Pre-Revolutionary History of Cuba, 1899-1959

Excerpt from "Cuba," Britannica Online

U.S. occupation, 1899-1901

Cuban independence, granted by the Treaty of Paris (Dec. 10, 1898), began Jan. 1, 1899, under U.S. occupation. The military governor, General John Brooke, tried to exclude Cubans from government. He disbanded the Cuban army and conducted a census before being replaced by General Leonard Wood, a former military governor of Santiago City. Wood sought to mitigate political division and supervised elections that gave Cuba its first elected president, Tomás Estrada Palma.

The military occupation restored normality. The Americans built a number of schools, roads, and bridges; they modernized Havana and deepened its harbour. But Americans were primarily interested in preparing the island for incorporation into the U.S. economic, cultural, and educational systems, and the franchise was designed to eliminate Afro-Cubans from politics. The Platt Amendment (1901) gave the United States the right to oversee Cuba's international commitments, economy, and internal affairs and to establish a naval station at Guantánamo Bay.

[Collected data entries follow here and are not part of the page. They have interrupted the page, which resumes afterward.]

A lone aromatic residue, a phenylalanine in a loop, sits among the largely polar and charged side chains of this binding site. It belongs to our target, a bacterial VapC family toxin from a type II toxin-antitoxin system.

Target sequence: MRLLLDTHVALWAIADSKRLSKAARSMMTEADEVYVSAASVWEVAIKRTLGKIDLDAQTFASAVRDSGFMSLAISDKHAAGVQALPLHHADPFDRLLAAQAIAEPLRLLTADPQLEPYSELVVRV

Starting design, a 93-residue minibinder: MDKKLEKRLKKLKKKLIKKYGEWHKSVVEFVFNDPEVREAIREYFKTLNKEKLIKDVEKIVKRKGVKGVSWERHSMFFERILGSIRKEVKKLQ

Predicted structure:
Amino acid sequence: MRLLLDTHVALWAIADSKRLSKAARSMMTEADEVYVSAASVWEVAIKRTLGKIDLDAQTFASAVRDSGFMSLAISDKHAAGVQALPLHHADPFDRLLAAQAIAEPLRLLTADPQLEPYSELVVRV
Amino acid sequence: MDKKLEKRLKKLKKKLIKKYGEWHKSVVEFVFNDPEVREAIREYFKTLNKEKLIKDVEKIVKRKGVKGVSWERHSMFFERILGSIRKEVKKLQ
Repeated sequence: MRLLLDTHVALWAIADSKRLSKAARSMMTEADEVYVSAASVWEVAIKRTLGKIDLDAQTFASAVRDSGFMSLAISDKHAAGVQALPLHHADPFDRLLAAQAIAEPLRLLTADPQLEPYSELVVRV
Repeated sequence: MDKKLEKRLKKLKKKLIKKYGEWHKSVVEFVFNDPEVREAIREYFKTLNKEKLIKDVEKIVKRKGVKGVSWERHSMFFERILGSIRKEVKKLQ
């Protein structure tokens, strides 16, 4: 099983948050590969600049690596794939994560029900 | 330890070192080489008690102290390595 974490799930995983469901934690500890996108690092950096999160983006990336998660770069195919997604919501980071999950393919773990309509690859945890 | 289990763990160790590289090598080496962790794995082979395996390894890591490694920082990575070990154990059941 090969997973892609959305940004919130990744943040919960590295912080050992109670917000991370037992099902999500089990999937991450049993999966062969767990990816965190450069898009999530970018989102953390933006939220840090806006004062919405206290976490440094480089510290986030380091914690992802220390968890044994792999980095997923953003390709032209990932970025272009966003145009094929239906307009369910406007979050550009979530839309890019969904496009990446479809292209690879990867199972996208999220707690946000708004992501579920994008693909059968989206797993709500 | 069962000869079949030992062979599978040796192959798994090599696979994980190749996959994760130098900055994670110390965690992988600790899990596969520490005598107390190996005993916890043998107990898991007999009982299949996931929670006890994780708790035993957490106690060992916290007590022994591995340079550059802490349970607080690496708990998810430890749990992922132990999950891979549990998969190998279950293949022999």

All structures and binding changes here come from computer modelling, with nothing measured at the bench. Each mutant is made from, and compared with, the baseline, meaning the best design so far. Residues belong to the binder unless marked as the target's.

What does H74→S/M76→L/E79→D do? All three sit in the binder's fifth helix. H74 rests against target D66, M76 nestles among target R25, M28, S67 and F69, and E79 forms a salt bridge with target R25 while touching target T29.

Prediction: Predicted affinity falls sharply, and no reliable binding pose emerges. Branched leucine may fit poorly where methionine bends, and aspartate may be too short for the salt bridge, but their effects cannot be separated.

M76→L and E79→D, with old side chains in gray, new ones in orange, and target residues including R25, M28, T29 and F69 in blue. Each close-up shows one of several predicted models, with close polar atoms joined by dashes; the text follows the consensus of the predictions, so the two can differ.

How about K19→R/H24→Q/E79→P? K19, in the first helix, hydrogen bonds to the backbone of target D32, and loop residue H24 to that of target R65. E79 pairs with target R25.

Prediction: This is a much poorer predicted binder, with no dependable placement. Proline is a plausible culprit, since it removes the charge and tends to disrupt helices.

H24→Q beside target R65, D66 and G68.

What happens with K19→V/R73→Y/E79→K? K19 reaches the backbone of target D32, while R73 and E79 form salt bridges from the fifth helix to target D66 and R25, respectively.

The Republic of Cuba, 1902-1958

A republican administration that began on May 20, 1902, under Tomás Estrada Palma faced difficulties over U.S. influence. Estrada Palma tried to retain power in the 1905 and 1906 elections, which were contested by the Liberals, leading to rebellion and a second U.S. occupation on Sept. 29, 1906. U.S. secretary of war William Howard Taft failed to resolve the dispute, and Estrada Palma resigned. For the United States Charles Magoon administered a provisional government of Cuban civilians under the Cuban flag and constitution. An advisory law commission revised electoral procedures, and on Jan. 28, 1909, Magoon handed over the government to the Liberal president, José Miguel Gómez. Meanwhile, Cuba's economy grew steadily, as sugar prices rose continually until the 1920s.

The Gómez administration (1909–13) set a pattern of graft, corruption, maladministration, fiscal irresponsibility, and social insensitivity—especially toward Afro-Cubans—that characterized Cuban politics until 1959. The Afro-Cubans, led by Evaristo Estenoz and Pedro Ivonet, organized to secure better jobs and more political patronage and to protest a ban of political associations based on colour and race. In 1912 government troops put down large demonstrations in Oriente. The pattern of corruption was followed by Mario García Menocal (1913–21), Alfredo Zayas (1921–25), Gerardo Machado (1925–33), Fulgencio Batista (through puppets 1934–39 and himself 1940–44 and 1952–59), Ramón Grau San Martín (1944–48), and Carlos Prío Socarrás (1948–52). Machado and Batista, who overthrew Machado in 1933 with U.S. support, were the most notorious, holding power through manipulation, troops, and assassins.

The income from sugar was augmented by vigorous tourism based on hotels, casinos, and brothels; Havana became especially attractive during the years of U.S. Prohibition (1919–33). Yet the prosperity of the 1920s, '40s, and '50s enriched only a few Cubans. For the majority, poverty (especially in the countryside) and lack of public services were appalling: with a national per capita income of $353 in 1958—among the highest in Latin America—unemployment and underemployment were rife, and the average rural worker earned $91 per year. Foreign interests controlled the economy, owning about 75 percent of the arable land, 90 percent of the essential services, and 40 percent of the sugar production. Nevertheless, there was no widespread discontent on Jan. 1, 1959, when Fidel Castro supplanted Batista.